陈壁生:挽救时代的尊严与良知——读茨威格《异端的权利》之后
发布时间:2020-05-25 来源: 人生感悟 点击:
人类是卑微而脆弱的,人类在宇宙中正如大漠中微不足道的一颗尘埃;
同时,人类又是伟大的,就像帕斯卡尔所说的:“由于空间,宇宙便囊括了我并吞没了我,有如一个质点;
由于思想,我去囊括了宇宙。”思想挽救了个人的渺小,使苇草般脆弱的生命获得了存在的尊严。
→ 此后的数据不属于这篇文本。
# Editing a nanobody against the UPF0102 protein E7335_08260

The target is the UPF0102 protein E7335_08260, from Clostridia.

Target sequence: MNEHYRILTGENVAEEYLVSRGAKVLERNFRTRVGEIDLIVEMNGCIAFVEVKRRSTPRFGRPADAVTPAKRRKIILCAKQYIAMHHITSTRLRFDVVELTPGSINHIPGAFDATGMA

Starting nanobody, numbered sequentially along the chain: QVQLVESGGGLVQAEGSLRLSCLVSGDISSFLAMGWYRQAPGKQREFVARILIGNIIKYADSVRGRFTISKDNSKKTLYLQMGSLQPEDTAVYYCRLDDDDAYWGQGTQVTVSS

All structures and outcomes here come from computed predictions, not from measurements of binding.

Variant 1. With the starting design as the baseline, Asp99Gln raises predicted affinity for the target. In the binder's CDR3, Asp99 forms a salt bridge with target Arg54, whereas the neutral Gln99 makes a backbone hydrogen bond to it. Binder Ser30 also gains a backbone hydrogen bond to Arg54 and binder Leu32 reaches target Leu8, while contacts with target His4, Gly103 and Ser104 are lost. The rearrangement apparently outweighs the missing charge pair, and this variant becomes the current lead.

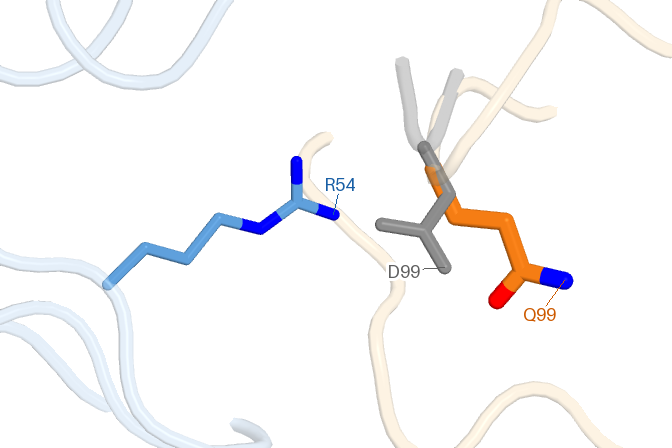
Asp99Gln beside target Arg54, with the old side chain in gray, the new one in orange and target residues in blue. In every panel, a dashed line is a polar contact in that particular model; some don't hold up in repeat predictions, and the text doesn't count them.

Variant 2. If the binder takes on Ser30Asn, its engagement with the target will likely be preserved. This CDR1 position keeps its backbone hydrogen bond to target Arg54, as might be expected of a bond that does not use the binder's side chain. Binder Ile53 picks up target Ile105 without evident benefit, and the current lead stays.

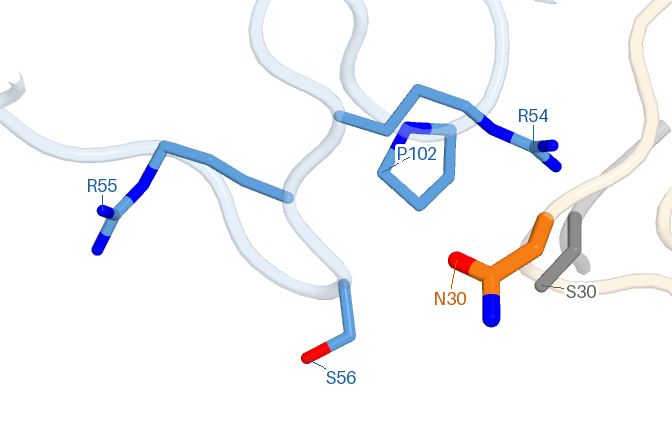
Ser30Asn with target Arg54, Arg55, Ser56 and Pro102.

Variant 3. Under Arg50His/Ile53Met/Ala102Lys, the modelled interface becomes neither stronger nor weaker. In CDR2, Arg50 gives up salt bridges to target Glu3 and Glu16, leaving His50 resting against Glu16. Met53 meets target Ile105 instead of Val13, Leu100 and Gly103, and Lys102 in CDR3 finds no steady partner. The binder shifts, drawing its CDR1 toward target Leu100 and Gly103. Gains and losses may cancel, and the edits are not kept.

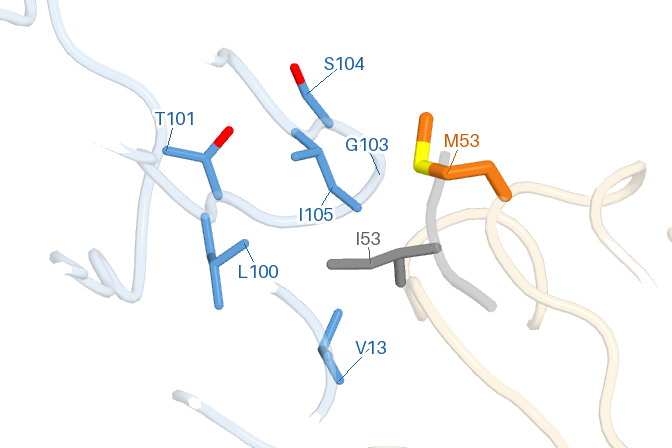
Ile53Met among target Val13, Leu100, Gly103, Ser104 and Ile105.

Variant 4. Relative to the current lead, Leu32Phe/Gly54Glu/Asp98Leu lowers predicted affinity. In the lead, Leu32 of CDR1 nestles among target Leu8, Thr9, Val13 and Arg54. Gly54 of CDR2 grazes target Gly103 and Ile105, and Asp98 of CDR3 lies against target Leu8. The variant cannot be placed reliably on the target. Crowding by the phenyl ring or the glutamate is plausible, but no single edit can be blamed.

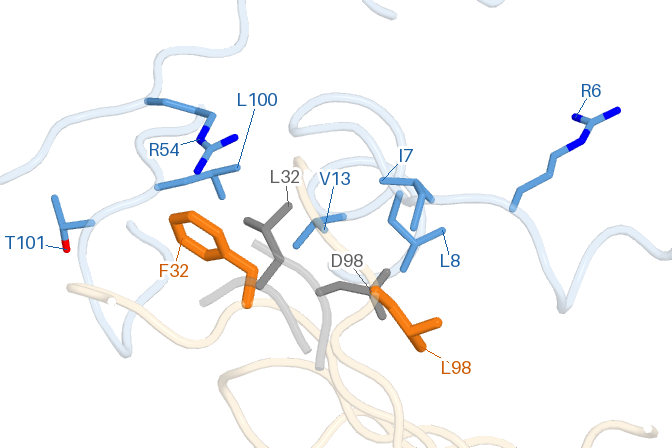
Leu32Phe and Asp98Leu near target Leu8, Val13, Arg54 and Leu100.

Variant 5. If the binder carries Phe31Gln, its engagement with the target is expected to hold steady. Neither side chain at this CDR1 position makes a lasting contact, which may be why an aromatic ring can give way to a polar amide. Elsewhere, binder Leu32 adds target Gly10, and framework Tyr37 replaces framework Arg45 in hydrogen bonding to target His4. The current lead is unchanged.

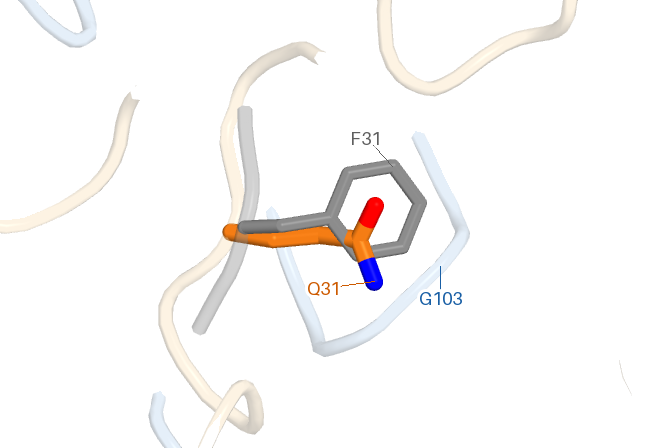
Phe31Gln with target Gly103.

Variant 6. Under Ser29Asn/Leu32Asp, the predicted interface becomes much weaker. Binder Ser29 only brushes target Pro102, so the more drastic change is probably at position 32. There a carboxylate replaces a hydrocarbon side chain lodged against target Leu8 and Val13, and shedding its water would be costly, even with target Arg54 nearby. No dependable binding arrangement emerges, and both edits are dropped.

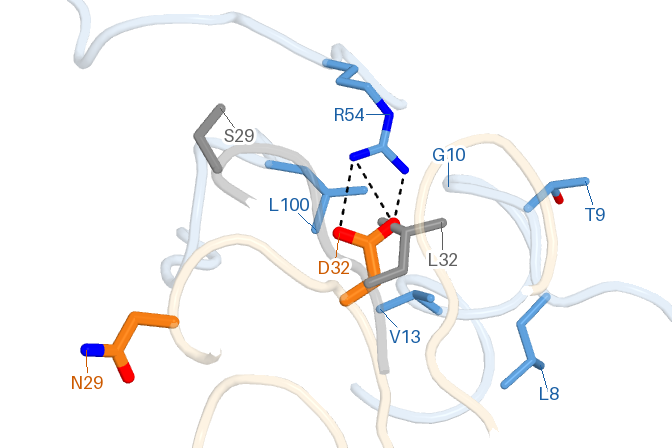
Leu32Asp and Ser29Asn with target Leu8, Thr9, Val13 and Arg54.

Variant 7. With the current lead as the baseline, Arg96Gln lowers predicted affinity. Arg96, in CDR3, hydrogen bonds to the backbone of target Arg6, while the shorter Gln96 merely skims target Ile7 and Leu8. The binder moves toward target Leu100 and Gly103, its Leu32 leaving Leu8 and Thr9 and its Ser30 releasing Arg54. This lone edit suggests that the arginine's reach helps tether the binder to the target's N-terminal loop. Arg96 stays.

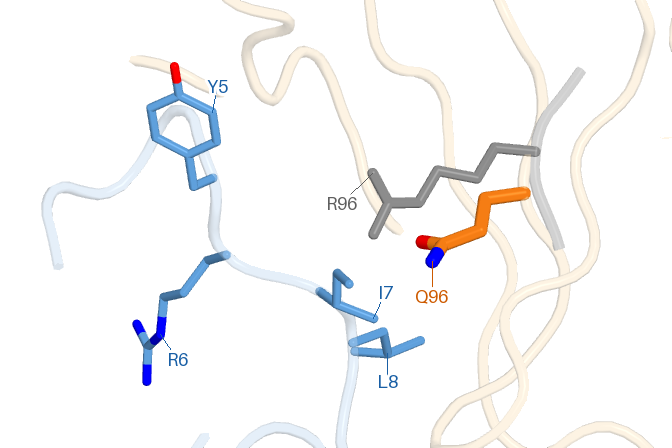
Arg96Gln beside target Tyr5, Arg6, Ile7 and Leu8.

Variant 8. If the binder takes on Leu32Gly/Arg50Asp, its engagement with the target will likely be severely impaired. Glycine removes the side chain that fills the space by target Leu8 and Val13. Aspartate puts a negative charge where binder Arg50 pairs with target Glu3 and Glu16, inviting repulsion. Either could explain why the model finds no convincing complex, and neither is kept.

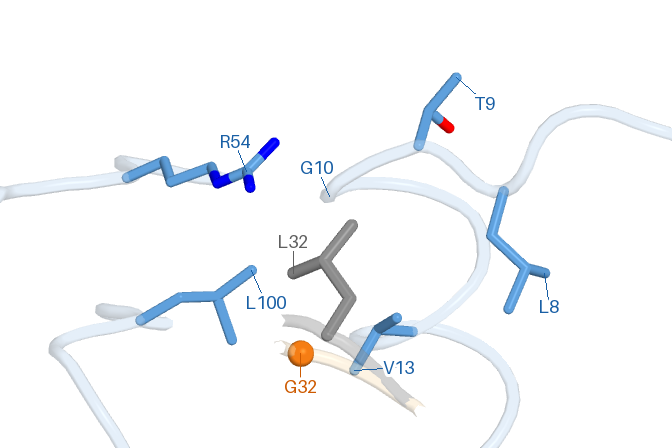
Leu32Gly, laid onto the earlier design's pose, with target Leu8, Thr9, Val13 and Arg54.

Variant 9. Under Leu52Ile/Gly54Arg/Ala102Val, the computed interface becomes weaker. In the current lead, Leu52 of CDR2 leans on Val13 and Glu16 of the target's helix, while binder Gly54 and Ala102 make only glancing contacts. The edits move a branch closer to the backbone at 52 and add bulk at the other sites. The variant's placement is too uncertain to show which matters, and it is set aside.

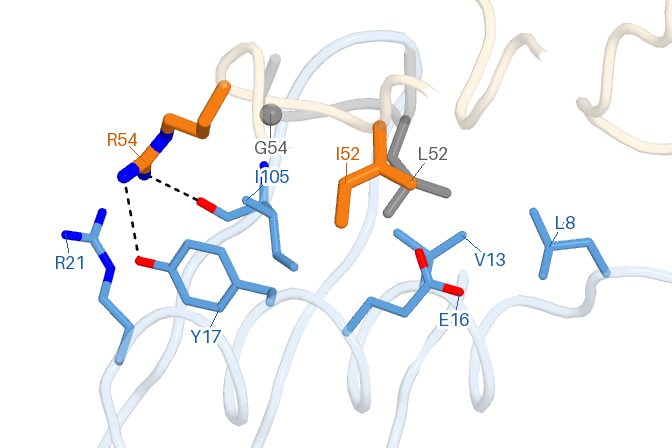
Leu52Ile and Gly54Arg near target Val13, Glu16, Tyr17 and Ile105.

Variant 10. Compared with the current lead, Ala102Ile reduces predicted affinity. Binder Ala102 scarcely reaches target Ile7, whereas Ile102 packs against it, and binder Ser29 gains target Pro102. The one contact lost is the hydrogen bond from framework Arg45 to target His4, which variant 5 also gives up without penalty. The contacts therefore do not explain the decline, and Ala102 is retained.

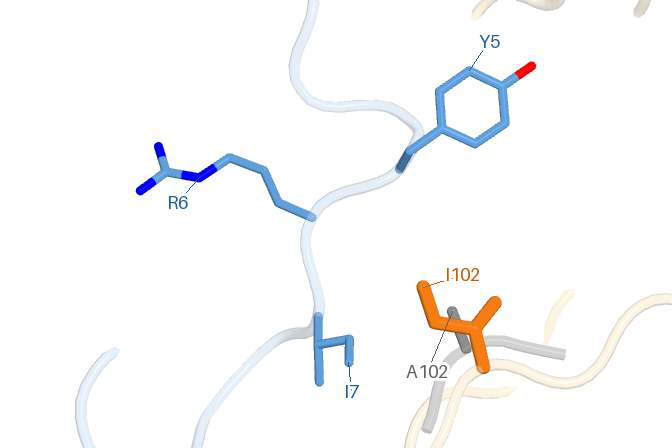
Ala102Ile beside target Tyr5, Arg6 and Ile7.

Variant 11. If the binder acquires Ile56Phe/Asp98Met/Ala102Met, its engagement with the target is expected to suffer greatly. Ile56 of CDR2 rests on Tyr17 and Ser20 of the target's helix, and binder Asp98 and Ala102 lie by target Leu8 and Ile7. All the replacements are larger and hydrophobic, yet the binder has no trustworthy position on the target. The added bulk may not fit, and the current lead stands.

思想就其本质上应该是“我”的思想,即独立的自由的思想。今天,思想自由及其主要表现形式言论自由的价值早已经被世人所确认。然而,人类却是经历过数千年的苦苦探索,经过无数次的流血牺牲,走过一条惊险曲折的道路,才达成对言论自由思想自由的价值的共识。思想自由是专制政治水火不容,有专制政治在,必然极力制造恐怖事件压制不同思想。在人类的发展史上,我们常常会发现那样的时代,专制势力张牙舞爪地君临天下,以铁钳禁锢住每一个人的嘴巴,任何人只要敢于发出声音,便立即被割去喉管,于是,人们只能选择沉默与麻木,甚至快乐地伸出舌头去吻脖子上的绞绳。整个时代堕入了无边的黑暗之中并沿着这黑暗作歇斯底里的前进。人们既听不到良知的声音,也看不到尊严的思想,一任绝望与绝望之后的麻木一代代地发生。然而,人类又是何等的伟大,即使在无望的社会中,依然有一股桀骜刚强的勇气与精神在代代相传!纵观人类的全部历史,我们常常不得不惊叹,为何在那样望不到尽头的绝望的暗夜中,会激发那样宏大的气魄和灿烂的道德精神,使那群逝去的精神巨子那般英勇不屈地捍卫着光辉的内在理念与心灵自由,我们常常不得不为那样的时代捏一把汗:这样的时代已经到了邪恶的极致,但总有那么一批英雄,把人类的真理与灿烂的星空放到他们的生命之上,并以他们的生命换取整个时代的尊严,他们孑然一身,以思想自由的名义举起了愤怒的投枪,挑战那一个堕入黑暗世界的国度,他们为了说出他们自己的真理,毅然把头颅放到屠刀底下,把肉躯送上历史的祭坛!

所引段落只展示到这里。